EXERCISE GOAL:
Give the number of lines below with "does" in them, leaving out anything else.

----- INPUT DATA

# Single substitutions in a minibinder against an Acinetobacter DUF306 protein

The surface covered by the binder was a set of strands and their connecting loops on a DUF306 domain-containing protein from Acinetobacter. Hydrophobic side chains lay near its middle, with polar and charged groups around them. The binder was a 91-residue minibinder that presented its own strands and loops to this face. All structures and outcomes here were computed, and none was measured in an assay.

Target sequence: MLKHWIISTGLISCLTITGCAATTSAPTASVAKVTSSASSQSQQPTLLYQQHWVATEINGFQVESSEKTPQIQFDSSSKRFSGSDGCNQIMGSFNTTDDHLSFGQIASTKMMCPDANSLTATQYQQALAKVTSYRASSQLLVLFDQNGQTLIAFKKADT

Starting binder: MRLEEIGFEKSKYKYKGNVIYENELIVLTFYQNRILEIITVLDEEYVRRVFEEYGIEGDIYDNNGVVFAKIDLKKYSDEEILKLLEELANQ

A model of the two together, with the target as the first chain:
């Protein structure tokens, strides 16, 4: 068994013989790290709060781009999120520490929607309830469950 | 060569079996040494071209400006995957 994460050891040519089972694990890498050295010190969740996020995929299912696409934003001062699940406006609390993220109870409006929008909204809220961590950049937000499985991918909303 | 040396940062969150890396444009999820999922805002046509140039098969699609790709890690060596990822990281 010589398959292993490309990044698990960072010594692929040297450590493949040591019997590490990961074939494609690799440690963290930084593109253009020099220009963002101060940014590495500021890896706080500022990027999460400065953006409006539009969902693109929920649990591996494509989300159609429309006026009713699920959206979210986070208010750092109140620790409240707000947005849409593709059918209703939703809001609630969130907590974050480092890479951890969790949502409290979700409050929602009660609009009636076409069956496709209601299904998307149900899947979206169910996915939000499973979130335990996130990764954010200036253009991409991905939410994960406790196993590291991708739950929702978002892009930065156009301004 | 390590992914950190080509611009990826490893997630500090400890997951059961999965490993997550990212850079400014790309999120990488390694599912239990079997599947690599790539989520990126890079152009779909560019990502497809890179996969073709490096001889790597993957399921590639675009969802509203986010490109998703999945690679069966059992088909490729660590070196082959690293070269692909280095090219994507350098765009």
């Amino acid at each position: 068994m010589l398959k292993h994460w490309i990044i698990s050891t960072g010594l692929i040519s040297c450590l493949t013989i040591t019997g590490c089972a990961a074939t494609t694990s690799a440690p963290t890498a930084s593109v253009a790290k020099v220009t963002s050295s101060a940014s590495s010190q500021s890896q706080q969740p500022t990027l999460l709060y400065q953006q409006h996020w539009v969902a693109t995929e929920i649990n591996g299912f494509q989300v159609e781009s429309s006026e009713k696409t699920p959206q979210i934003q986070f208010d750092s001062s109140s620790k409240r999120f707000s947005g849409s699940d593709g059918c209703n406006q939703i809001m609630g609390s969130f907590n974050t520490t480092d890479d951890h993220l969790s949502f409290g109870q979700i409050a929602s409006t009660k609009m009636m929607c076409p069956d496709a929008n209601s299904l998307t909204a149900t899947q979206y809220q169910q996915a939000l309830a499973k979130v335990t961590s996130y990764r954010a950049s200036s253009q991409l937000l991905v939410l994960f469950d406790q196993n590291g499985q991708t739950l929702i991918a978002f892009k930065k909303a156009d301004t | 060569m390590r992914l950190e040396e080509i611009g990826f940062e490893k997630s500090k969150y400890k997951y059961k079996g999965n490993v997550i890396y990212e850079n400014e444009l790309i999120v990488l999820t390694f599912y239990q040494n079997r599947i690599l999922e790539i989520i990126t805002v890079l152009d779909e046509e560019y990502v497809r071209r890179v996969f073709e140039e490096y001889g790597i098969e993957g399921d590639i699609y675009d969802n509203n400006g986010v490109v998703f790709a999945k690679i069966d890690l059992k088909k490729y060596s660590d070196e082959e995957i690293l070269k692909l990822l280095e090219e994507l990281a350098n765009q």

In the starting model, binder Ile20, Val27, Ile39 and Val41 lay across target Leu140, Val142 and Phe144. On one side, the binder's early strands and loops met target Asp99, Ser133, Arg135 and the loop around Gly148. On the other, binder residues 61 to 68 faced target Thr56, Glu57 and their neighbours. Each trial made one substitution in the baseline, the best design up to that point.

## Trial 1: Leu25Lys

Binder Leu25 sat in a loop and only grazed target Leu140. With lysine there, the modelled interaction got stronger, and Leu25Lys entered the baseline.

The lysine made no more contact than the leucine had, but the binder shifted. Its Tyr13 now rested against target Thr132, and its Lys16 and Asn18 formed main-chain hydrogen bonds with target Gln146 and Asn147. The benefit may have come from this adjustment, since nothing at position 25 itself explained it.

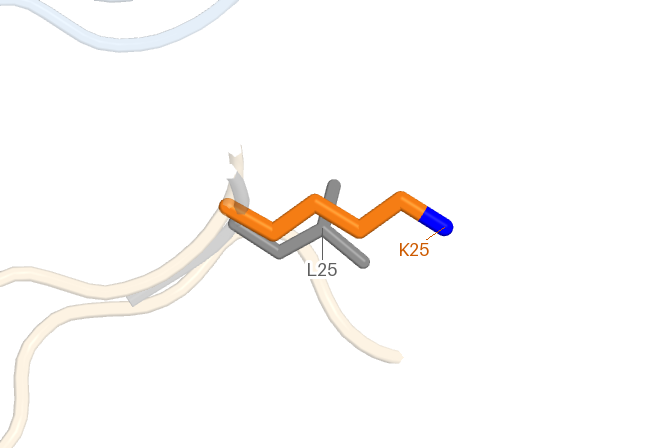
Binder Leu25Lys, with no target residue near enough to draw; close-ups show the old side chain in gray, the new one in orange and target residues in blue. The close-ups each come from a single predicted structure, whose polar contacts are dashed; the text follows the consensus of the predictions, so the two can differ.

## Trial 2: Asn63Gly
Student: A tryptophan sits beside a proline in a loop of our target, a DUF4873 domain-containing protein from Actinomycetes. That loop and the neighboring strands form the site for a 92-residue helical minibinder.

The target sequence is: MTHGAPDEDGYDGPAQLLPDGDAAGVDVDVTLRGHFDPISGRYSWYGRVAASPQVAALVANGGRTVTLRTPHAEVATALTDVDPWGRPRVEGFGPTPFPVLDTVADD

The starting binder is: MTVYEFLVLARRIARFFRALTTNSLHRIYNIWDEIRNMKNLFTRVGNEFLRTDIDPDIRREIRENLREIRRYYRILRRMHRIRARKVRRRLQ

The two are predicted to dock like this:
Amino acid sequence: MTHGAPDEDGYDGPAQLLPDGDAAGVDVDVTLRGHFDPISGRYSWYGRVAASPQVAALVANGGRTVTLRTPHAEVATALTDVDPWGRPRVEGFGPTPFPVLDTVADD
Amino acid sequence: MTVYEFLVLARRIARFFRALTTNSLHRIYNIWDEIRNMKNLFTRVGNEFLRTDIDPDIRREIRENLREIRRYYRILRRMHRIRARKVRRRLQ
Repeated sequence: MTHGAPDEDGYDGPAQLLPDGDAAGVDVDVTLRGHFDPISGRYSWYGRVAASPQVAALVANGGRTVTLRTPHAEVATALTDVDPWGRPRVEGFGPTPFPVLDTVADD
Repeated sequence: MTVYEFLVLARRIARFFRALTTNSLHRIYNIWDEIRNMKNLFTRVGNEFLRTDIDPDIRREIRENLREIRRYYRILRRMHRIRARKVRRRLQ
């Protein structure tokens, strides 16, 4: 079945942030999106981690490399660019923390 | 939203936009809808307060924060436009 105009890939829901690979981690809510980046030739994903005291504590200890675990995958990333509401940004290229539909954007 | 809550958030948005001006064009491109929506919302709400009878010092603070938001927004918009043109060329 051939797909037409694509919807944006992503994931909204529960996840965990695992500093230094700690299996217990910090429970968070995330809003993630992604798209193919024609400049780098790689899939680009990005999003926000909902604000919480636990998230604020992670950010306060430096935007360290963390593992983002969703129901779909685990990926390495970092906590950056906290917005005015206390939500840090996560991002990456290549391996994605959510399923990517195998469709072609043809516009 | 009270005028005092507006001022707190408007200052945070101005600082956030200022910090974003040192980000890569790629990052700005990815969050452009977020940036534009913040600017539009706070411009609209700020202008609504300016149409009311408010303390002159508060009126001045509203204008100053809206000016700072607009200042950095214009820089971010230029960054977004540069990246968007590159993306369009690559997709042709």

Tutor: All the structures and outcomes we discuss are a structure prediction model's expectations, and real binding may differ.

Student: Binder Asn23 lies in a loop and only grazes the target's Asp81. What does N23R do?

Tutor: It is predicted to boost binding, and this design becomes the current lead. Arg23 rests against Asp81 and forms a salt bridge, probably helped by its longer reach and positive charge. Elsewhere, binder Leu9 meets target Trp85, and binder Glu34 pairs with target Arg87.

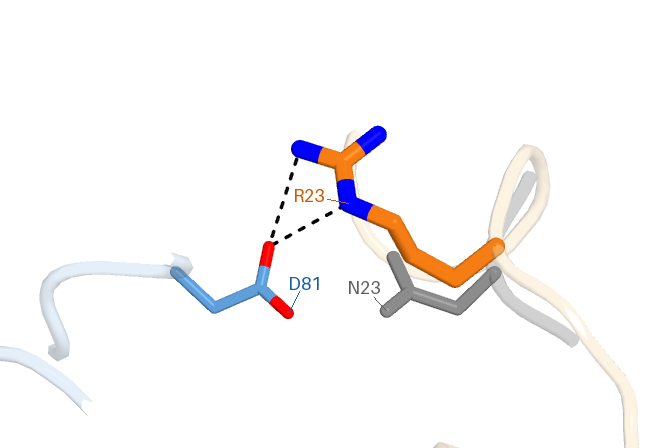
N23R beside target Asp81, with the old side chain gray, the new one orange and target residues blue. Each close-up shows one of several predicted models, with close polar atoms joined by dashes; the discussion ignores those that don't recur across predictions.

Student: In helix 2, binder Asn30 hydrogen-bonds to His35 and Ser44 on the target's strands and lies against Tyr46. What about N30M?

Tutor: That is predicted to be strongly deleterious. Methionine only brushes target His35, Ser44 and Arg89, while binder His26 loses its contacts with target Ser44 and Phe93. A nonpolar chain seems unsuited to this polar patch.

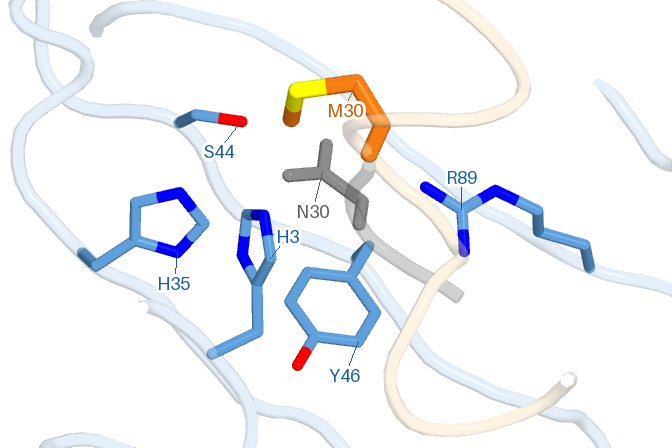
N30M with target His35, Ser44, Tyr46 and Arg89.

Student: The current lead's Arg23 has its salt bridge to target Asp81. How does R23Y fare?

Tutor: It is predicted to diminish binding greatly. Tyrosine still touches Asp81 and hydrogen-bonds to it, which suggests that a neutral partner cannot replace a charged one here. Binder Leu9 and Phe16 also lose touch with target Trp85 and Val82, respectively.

----------

EXERCISE RESPONSE:
2